Purchases over the TSX were at the prevailing market price. Purchases under the DRIP were from Trilogy's treasury at a 5% discount to the prevailing market price in accordance with the terms of the DRIP and were made pursuant to the prospectus exemption for purchases under distribution reinvestment plans in section 2.2 of National Instrument 45-106. Options were granted pursuant to the terms of Trilogy's option plan.

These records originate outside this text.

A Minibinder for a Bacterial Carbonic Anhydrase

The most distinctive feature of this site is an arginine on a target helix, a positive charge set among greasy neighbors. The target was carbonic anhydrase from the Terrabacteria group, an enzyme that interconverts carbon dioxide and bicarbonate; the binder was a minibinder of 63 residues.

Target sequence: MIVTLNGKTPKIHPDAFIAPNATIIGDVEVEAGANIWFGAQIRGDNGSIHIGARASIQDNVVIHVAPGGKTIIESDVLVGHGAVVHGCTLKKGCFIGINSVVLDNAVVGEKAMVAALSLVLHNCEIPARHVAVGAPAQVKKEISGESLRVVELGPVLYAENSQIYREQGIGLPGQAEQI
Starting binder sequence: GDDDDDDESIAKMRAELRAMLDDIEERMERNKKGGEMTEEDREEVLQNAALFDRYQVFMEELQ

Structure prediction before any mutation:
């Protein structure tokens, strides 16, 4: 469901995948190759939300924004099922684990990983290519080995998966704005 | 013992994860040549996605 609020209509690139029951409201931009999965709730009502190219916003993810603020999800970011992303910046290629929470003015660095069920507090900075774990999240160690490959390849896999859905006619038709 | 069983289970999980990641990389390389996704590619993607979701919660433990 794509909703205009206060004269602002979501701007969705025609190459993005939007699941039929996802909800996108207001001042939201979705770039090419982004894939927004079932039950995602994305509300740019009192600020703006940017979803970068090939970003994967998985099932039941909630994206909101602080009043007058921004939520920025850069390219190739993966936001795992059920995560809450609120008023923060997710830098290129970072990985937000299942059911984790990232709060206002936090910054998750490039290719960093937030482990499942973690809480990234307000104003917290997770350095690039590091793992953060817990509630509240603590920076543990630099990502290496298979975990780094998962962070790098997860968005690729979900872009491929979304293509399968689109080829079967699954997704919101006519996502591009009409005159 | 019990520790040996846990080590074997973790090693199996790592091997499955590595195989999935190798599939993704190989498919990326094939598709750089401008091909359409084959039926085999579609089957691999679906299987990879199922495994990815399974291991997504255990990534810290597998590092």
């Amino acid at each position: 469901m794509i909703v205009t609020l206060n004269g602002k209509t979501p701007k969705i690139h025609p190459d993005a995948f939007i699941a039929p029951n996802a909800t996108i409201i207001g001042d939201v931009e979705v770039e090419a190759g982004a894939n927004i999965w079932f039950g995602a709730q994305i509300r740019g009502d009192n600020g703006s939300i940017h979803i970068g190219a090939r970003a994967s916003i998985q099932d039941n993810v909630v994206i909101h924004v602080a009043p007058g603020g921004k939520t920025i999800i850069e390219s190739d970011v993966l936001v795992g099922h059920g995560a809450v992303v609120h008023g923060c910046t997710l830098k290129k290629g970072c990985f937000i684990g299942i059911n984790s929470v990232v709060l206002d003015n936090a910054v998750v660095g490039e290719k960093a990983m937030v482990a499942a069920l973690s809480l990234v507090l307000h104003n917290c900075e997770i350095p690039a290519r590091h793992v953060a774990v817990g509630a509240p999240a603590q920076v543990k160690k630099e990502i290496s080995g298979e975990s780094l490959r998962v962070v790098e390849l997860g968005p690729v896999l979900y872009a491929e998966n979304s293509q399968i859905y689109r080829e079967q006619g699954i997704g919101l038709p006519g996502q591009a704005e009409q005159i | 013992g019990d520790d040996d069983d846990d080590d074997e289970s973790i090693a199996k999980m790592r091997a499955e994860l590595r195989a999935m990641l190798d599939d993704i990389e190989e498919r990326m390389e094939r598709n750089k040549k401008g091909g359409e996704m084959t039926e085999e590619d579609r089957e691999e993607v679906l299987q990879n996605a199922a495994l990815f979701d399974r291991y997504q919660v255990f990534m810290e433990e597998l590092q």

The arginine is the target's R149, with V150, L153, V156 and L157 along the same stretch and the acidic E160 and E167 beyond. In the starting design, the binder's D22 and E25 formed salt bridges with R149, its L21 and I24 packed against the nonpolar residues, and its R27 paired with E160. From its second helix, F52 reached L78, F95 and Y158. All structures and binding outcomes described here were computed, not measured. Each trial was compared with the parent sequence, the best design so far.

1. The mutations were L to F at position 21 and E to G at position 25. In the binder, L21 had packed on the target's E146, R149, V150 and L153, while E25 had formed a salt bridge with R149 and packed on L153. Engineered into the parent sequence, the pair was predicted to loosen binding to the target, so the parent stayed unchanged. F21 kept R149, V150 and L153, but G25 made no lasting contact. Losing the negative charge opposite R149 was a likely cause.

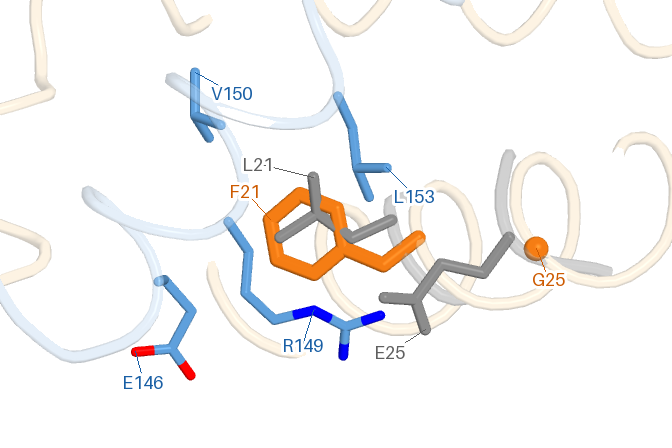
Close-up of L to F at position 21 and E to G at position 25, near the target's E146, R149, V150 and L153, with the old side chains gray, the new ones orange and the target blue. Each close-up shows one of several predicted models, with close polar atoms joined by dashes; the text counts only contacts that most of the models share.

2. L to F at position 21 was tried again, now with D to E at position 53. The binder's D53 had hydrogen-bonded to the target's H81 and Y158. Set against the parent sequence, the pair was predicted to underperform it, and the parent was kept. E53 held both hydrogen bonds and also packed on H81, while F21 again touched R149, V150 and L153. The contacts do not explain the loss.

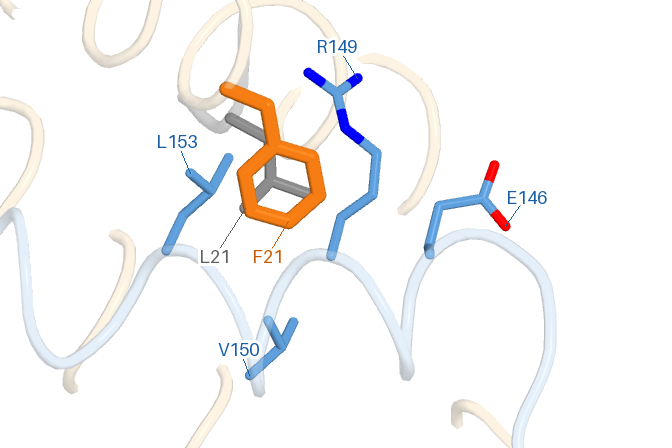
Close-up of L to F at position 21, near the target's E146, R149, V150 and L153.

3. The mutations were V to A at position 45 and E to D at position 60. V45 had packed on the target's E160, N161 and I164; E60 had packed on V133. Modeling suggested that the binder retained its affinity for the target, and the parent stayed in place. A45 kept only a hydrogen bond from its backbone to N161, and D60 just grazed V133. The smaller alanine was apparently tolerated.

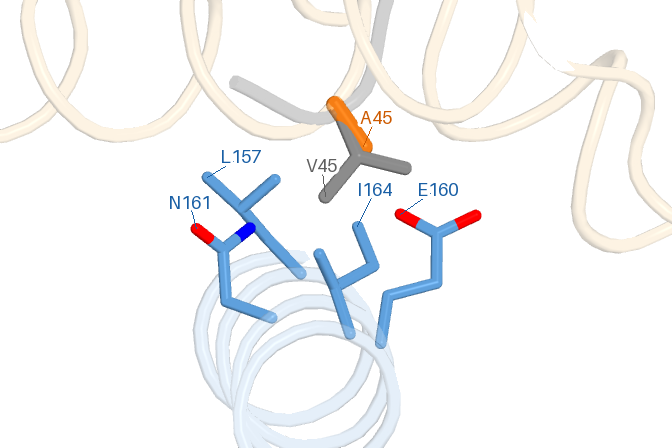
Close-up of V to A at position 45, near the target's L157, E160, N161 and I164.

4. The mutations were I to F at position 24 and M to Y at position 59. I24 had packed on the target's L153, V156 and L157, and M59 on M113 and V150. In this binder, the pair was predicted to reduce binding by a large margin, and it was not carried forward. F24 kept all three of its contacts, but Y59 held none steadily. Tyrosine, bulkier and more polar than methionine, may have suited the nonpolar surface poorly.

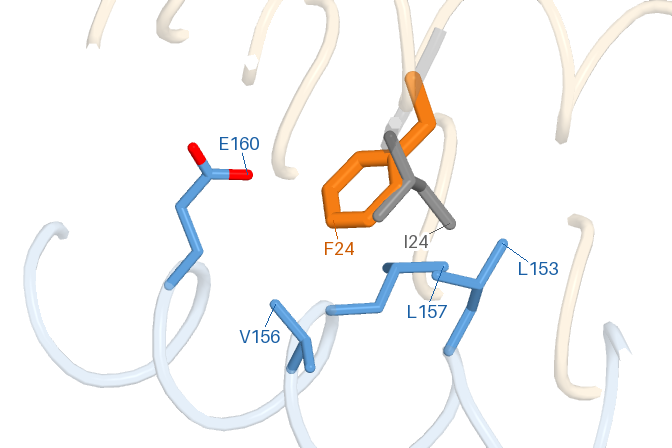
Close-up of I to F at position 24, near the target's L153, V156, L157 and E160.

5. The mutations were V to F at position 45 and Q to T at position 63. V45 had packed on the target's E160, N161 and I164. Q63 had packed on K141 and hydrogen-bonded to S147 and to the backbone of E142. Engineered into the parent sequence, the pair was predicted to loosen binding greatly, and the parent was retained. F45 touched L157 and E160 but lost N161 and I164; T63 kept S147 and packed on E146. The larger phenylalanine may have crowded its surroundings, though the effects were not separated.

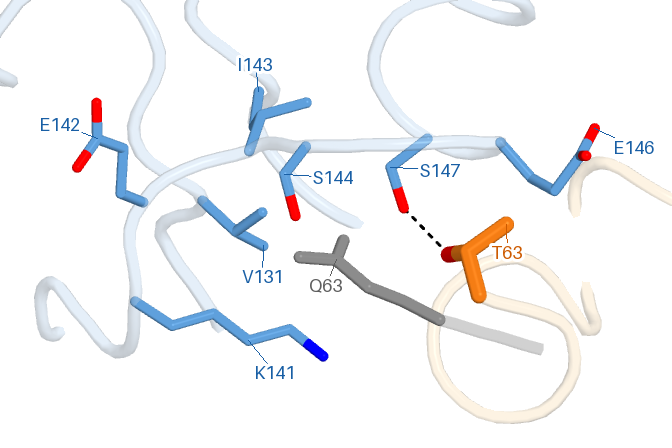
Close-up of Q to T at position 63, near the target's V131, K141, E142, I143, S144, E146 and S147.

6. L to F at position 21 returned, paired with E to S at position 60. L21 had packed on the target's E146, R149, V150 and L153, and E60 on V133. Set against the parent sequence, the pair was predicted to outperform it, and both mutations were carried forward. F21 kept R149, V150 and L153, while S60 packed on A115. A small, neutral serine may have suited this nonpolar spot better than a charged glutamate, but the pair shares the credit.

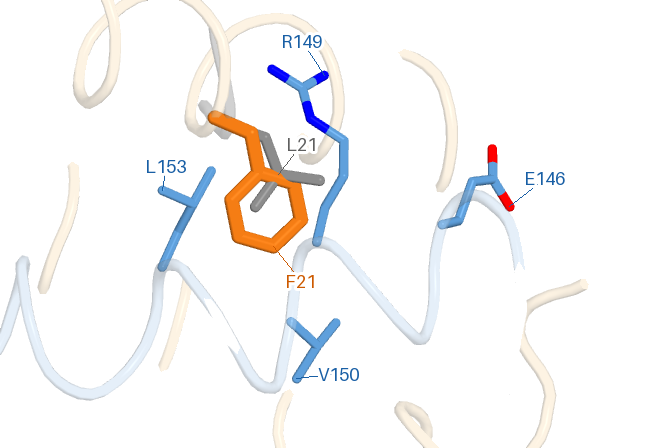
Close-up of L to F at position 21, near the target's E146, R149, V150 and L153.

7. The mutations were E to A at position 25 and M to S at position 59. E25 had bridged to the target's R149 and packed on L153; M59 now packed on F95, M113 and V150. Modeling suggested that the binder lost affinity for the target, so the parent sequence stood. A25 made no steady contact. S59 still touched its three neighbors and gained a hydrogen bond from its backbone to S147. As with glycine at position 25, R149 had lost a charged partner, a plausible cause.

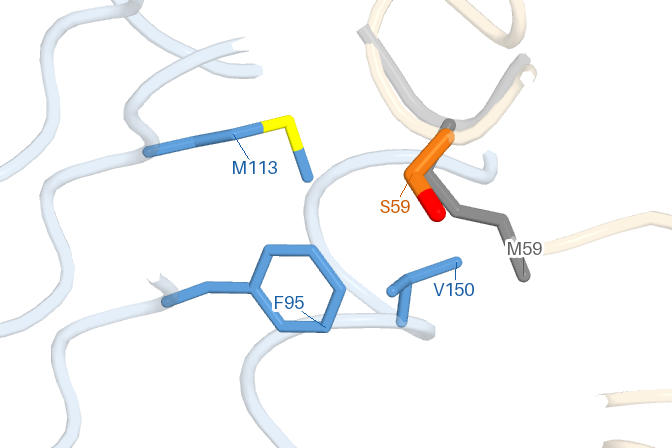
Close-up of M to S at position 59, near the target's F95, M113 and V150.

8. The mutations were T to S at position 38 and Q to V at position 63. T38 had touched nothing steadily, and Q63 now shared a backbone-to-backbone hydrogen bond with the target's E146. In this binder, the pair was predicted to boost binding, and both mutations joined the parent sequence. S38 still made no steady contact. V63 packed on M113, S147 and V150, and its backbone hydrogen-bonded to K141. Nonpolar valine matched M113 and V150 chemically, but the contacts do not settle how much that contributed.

The direct and indirect purchases and acquisitions by each of Paramount and Clayton H. Riddell were made for investment purposes. Paramount and/or Clayton H. Riddell may in the future increase or decrease their respective holdings in Trilogy depending on market conditions or other relevant factors. This news release is being issued pursuant to securities legislation in each province of Canada and will be filed on the System for Electronic Document Analysis and Retrieval ("SEDAR") with the report required under National Instrument 62-103.